Spinal muscular atrophy (SMA) is a rapidly progressing neurologic disease, the genetic root cause of which is biallelic survival motor neuron 1 (SMN1) gene deletion/mutation. Dramatic changes in the SMA treatment landscape have altered the disease outlook. The RESTORE Registry was created to assess outcomes of patients receiving SMA treatment, provide information on efficacy and long-term safety of new/emerging treatments, document patient survival, and collect information on healthcare resource utilization (HCRU), caregiver burden, patient functional status, and quality of life.
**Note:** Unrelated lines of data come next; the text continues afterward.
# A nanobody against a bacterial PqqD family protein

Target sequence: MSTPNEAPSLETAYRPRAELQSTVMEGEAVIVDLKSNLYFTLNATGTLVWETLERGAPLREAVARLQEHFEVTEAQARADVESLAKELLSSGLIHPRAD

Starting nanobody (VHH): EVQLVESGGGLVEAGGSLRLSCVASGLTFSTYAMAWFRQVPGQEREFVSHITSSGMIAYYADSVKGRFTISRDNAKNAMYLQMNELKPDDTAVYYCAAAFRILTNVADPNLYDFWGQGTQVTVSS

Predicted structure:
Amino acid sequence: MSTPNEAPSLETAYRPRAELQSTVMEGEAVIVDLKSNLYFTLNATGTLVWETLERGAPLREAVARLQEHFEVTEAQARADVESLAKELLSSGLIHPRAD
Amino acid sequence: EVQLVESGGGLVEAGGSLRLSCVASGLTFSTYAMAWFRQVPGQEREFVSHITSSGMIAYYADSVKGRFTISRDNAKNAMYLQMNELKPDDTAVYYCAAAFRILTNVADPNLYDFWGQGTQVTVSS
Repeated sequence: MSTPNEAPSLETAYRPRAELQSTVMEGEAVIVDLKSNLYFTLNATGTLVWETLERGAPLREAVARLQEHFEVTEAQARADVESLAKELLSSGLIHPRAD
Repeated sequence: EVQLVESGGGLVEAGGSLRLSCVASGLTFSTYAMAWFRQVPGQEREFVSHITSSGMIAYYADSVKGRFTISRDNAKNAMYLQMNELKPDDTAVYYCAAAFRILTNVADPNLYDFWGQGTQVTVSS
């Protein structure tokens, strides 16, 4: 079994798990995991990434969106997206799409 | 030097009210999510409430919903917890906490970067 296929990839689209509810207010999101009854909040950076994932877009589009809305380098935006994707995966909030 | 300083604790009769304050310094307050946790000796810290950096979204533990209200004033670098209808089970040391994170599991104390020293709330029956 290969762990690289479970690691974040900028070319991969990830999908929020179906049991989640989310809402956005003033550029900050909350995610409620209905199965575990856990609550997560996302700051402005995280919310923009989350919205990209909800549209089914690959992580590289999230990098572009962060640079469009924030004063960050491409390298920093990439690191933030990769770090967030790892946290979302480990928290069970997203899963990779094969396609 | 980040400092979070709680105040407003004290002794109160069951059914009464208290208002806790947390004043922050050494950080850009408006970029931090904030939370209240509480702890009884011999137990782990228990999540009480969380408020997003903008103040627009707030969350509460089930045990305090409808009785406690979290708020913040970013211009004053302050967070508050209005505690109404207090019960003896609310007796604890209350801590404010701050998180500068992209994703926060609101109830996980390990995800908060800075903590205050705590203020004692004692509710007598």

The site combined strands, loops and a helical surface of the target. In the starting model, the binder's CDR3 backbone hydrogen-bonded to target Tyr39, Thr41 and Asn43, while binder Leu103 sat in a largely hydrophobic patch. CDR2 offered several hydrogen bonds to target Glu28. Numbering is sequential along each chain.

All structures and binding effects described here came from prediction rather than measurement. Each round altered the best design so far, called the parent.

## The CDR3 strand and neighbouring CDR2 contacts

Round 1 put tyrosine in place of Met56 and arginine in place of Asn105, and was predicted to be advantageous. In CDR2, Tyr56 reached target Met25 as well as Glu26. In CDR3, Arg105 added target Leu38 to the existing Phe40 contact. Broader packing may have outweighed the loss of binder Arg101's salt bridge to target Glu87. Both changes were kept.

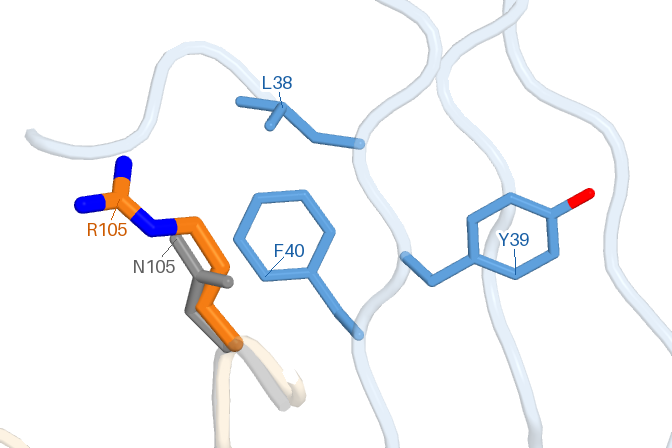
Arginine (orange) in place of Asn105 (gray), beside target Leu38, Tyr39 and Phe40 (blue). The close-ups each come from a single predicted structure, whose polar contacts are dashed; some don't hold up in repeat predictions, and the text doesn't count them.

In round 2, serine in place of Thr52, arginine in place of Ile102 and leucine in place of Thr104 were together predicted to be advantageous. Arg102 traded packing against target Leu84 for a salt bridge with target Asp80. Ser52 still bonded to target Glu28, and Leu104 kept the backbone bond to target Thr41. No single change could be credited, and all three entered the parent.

The RESTORE Registry is a prospective, multicenter, multinational, observational study. Participating centers include those involved in existing and evolving SMA registries (e.g., iSMAC, TreatNMD, NeuroNEXT, Cure SMA, SMArtCARE) and SMA treatment centers recruited de novo. Data from existing patients enrolled in partnering registries are transferred to the RESTORE Registry database. Data for newly diagnosed patients are added as they enroll. Follow-up is 15 years from enrollment or until death, whichever is earlier. Assessments include SMA history and treatment, pulmonary, nutritional, and motor milestones, HCRU, work productivity and activity impairment, adverse events, quality of life, and survival. The RESTORE Registry has been established. As of April 2019, 15 sites have been activated in the US and 12 SMA patients have been enrolled. Registry sites are planned in Latin America, Europe, Turkey, the Middle East, Japan, among other regions, as part of its global expansion. The RESTORE Registry has begun recruiting SMA patients, allowing short- and long-term patient outcomes assessment and extended evaluation of emerging SMA treatments, including gene therapy.